Former head of the privy council Michael Wernick said he believes now is the time to look at changing legislation.
"I think to get at issues in the 2020s, you're going to want to dig down into each of those communities and have more precise strategies for them," Wernick said, adding that employment equity laws are still an important tool for promoting diversity.
Still, he said, opening the act up for debate could be like turning over a "hornet's nest" and coming to a consensus won't be easy.
The Liberals also have flirted with the concept of "name blind" recruitment for the public service — the practice of concealing a candidate's name to protect those with more ethnic-sounding names from conscious or unconscious bias in the hiring process.
A pilot project in 2017 produced a report suggesting name blind recruitment made no difference to outcomes, which prompted former Treasury Board president Scott Brison to declare that "the project did not uncover bias."

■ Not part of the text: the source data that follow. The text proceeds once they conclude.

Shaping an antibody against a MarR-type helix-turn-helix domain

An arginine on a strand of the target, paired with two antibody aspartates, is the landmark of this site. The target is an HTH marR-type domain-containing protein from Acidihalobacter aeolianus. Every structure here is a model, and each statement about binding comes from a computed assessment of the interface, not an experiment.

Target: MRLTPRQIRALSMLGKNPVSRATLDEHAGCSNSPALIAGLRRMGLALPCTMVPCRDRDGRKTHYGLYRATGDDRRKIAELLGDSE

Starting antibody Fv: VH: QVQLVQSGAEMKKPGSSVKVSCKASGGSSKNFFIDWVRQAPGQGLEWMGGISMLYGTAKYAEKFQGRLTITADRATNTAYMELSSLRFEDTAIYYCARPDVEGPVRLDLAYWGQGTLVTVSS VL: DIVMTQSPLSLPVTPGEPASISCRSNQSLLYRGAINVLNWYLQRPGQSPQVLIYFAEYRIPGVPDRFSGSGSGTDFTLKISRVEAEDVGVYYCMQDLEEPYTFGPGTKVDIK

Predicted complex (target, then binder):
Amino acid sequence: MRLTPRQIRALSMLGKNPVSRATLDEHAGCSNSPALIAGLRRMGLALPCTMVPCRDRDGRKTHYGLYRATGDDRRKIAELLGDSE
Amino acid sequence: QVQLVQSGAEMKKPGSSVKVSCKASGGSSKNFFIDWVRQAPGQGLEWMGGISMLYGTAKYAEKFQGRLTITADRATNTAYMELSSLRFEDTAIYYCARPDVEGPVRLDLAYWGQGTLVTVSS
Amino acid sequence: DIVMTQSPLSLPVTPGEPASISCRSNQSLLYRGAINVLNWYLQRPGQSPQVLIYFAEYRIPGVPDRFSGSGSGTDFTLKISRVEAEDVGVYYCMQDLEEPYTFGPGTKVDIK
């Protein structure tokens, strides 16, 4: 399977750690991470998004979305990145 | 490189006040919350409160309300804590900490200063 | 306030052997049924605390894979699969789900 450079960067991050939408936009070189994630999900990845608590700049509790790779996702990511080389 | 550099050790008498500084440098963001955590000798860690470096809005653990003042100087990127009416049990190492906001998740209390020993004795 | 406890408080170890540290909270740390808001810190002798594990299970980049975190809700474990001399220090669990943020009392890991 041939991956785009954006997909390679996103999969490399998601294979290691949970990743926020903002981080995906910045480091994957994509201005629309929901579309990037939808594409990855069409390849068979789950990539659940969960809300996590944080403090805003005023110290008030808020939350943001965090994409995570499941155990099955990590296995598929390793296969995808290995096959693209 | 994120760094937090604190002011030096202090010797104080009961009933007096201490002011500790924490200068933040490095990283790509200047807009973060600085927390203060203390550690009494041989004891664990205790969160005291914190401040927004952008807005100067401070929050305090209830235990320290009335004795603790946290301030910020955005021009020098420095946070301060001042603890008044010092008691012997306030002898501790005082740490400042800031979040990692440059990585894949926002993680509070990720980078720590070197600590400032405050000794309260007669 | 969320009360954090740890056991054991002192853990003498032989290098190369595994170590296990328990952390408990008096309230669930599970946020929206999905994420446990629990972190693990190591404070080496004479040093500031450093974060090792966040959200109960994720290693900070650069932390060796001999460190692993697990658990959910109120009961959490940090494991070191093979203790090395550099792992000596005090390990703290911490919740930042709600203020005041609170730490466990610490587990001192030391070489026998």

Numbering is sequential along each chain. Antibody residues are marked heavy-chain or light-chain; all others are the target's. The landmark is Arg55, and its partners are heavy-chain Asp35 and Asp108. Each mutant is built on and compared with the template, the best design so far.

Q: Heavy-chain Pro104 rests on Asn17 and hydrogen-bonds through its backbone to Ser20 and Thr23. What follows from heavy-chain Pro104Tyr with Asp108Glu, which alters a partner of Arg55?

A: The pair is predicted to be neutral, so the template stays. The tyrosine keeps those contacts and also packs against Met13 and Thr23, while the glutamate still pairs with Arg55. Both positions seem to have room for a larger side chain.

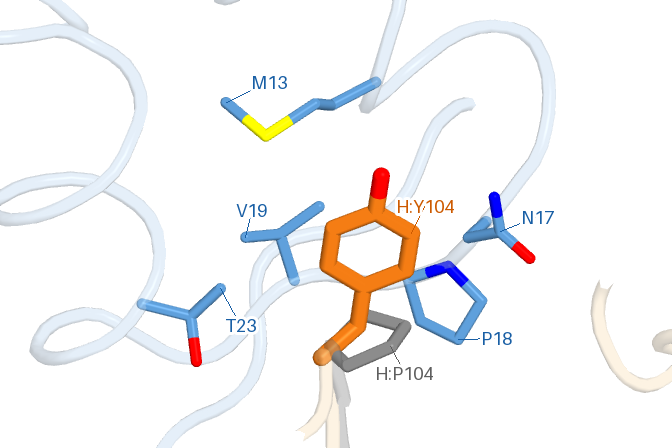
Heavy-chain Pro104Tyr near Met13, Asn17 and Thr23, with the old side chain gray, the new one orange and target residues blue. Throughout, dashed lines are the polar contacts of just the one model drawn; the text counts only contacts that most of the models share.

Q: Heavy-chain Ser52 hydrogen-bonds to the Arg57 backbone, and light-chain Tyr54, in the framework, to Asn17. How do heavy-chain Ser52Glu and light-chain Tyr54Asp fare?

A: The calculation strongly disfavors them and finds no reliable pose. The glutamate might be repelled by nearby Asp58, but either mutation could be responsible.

But it turned out the methodology was flawed. Departments had volunteered to take part in the pilot and knew their hiring decisions would be evaluated.
The Public Service Commission is still examining other random recruitment processes.
Some factors that serve to prevent people of colour from being hired by the federal government — the country's largest single employer — are harder to work around, said Andrew Griffith, a former director-general with Citizenship and Immigration Canada who has written extensively about the issue.
"There's a preference in the public service to hire Canadian citizens and not all visible minorities have become citizens yet," Griffith said. He said he believes that factor narrows the gap between the diversity of the general population and that of the federal public service.
Other factors that could be frustrating the push for a more diverse public service, he said, are language requirements and a need for regional representation in parts of Canada that are not so diverse.
That second factor could be less of a problem in the longer term, with a pandemic crisis forcing many civil servants to work from home. But Griffith said getting into government work is "just a long convoluted process."